Неподвижные, белые пятна — кальсон, полотенец и простынь… Пропорхнет ветерок, — и без шума протянутся белые пятна: кальсон, полотенец и простынь.
Пусто — все.
Александр Иванович как-то сразу попал на чердак; и, попав на чердак, удивился, что чердак оказался незапертым; то, наверное, домовая прачка, вся ушедшая в думы о суженом, за собою оставила незакрытую дверь. Когда Александр Иванович в эту дверь прошмыгнул, то — успокоился, притаился: вздохнул облегченно; не было за ним ни бегущих шагов, ни граммофонного выкрика абракадабры; ни даже ухнувшей двери.
Сквозь разбитые стекла окна только слышалась издали песня:
Купи маминька на платье
Жиганету синева…
Глухобьющая дверь разрешилась в биении сердца; а внизу нападавшая тень — просто в месяца тень; остальное — галлюцинация; надо было лечиться — вот только.
Александр Иванович прислушался.
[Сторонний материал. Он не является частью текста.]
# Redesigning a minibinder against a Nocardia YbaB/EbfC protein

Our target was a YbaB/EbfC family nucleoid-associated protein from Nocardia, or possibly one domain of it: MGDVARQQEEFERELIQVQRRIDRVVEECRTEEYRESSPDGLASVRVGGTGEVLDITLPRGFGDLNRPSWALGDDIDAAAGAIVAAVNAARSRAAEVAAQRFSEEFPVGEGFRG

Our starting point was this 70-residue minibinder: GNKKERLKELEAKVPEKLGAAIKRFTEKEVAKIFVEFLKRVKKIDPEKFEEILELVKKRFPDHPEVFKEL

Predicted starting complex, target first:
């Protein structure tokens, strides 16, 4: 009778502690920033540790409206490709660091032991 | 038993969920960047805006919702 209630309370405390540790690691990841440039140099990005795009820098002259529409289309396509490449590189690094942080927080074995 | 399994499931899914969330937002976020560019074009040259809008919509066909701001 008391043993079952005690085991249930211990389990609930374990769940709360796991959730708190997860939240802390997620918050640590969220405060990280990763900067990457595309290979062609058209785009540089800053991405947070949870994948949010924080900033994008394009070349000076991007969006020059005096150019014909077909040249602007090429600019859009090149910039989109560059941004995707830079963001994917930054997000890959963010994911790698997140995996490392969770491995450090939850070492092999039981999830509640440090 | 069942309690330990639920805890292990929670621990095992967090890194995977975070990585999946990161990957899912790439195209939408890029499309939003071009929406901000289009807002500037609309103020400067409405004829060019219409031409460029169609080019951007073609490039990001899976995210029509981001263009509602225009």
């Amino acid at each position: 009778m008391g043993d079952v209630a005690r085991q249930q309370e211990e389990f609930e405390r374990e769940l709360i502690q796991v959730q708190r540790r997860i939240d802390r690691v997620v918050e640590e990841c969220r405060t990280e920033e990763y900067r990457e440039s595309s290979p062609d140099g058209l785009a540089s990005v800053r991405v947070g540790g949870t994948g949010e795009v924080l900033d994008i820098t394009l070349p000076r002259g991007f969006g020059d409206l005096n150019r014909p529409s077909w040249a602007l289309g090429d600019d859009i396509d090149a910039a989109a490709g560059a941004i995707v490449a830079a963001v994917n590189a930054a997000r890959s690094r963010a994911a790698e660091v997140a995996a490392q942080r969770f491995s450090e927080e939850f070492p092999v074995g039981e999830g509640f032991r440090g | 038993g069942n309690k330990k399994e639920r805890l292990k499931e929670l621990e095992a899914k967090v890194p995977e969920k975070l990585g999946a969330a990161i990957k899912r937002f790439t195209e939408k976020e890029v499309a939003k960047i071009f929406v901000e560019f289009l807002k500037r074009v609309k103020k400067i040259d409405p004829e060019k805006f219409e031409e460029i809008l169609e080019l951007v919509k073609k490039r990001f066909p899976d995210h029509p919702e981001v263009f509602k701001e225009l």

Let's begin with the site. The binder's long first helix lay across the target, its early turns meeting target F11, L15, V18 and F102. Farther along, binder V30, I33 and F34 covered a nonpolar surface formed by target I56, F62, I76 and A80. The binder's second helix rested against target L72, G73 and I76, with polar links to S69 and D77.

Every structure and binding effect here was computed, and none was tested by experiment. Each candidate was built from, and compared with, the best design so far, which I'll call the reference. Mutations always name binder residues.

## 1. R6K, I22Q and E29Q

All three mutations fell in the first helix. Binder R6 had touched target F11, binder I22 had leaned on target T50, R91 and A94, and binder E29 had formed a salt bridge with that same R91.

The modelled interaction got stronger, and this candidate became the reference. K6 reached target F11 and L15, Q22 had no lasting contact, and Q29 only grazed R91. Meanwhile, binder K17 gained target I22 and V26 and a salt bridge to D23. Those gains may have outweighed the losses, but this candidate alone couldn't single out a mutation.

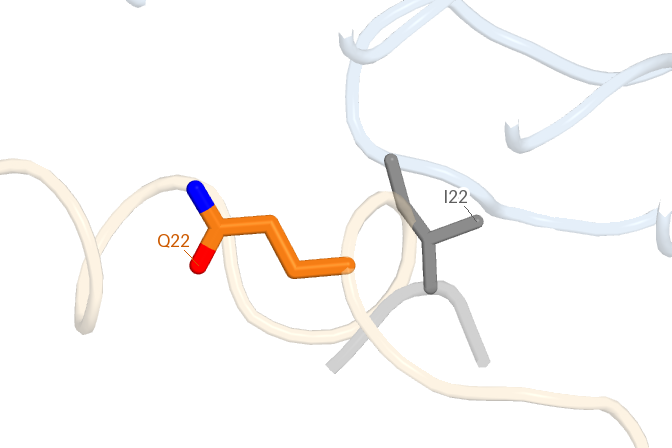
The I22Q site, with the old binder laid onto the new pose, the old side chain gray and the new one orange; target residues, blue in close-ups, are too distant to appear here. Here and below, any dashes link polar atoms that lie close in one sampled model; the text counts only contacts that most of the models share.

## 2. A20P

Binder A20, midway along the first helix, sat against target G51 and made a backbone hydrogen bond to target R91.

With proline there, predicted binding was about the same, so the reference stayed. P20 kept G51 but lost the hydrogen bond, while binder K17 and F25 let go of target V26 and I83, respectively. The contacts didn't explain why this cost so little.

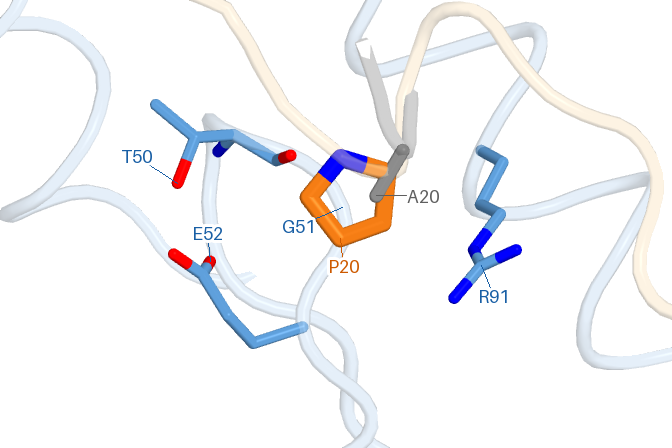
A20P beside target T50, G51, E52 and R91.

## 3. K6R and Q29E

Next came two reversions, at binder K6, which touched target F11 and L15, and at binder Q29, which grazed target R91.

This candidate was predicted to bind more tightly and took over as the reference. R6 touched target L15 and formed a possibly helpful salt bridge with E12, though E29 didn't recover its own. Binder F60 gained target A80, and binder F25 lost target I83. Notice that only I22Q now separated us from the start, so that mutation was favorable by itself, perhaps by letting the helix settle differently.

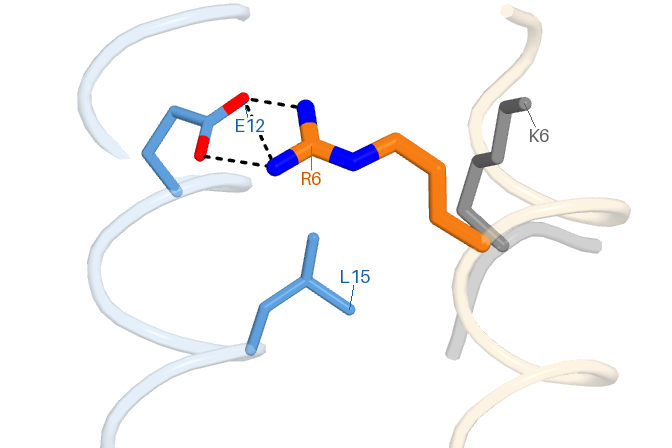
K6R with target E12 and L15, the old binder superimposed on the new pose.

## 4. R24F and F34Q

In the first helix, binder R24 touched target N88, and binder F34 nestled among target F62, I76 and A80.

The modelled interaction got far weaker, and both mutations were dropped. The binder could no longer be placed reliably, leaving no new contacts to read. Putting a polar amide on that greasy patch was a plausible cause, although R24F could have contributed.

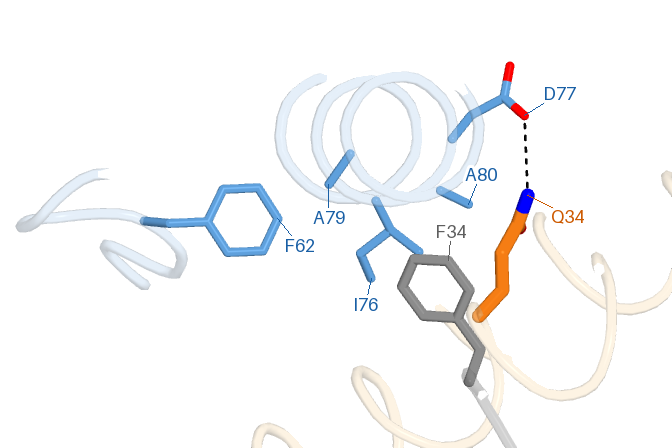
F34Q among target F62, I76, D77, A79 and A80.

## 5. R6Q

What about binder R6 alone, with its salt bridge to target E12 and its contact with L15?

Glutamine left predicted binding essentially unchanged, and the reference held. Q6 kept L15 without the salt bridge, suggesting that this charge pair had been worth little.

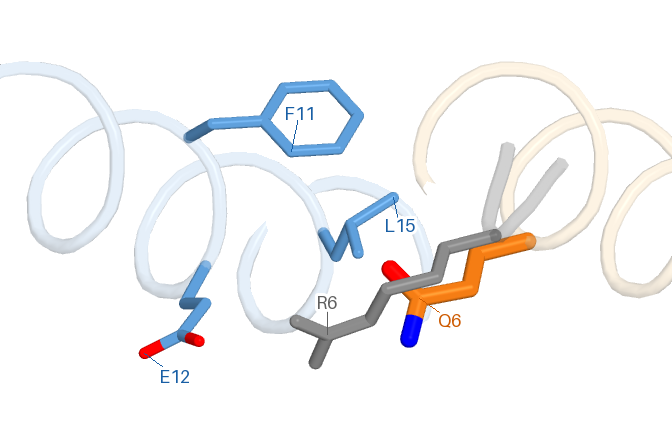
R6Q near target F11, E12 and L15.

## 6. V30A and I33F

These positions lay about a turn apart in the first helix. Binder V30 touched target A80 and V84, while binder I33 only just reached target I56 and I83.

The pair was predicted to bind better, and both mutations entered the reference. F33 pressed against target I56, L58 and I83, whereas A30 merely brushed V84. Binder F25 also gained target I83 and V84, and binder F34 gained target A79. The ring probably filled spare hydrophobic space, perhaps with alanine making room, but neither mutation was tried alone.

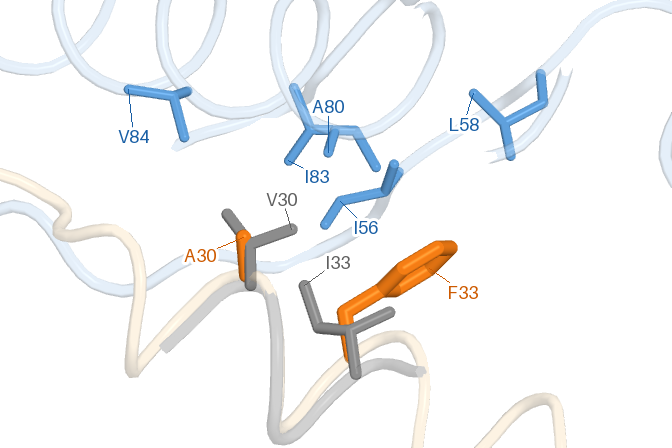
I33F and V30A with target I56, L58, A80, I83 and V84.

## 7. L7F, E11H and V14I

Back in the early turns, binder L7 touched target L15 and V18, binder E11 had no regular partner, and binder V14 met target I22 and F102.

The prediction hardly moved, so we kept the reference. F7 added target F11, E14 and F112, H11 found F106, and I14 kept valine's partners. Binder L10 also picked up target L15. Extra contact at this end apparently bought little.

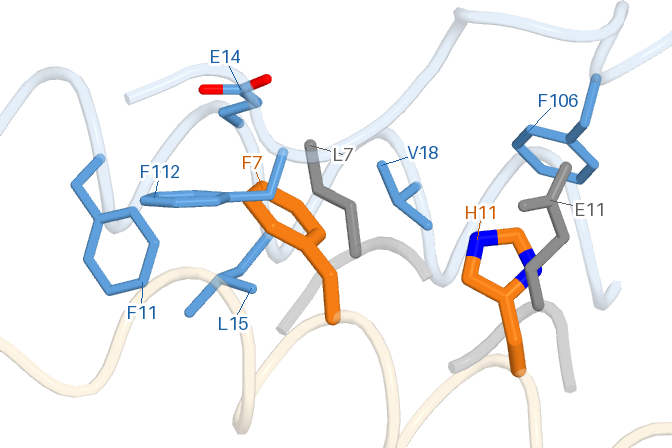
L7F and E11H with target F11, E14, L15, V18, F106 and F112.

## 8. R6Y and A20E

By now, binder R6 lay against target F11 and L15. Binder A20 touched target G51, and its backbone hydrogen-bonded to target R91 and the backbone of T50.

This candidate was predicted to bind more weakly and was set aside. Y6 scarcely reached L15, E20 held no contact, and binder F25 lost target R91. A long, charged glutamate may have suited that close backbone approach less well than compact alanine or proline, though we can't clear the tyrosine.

И — что мог он услышать? То, что мог он услышать, ты, конечно, знаешь и сам: совершенно отчетливый звук растрещавшейся балки; и — густое молчание: то есть — сплетенная сеть из одних только шорохов; тут, во-первых, — в углу велись шики и пшики; во-вторых, — напряжение атмосферы от неслышных уху шагов; и — глотание слюней какого-то губошлепа.
Словом, — все обыденные, домовые звуки: и бояться их — нечего.
Александр Иванович тут собой овладел; и он мог бы вернуться: в комнате — это знал он наверное — никого, ничего (приступ болезни прошел). Но уходить с чердака все же ему не хотелось: осторожно он подходил средь кальсон, полотенец и простынь к заплетенному осеннею паутиной окну и просунул он голову из стекольных осколков: то, что он видел, успокоением и миротворною грустью на него дохнуло теперь.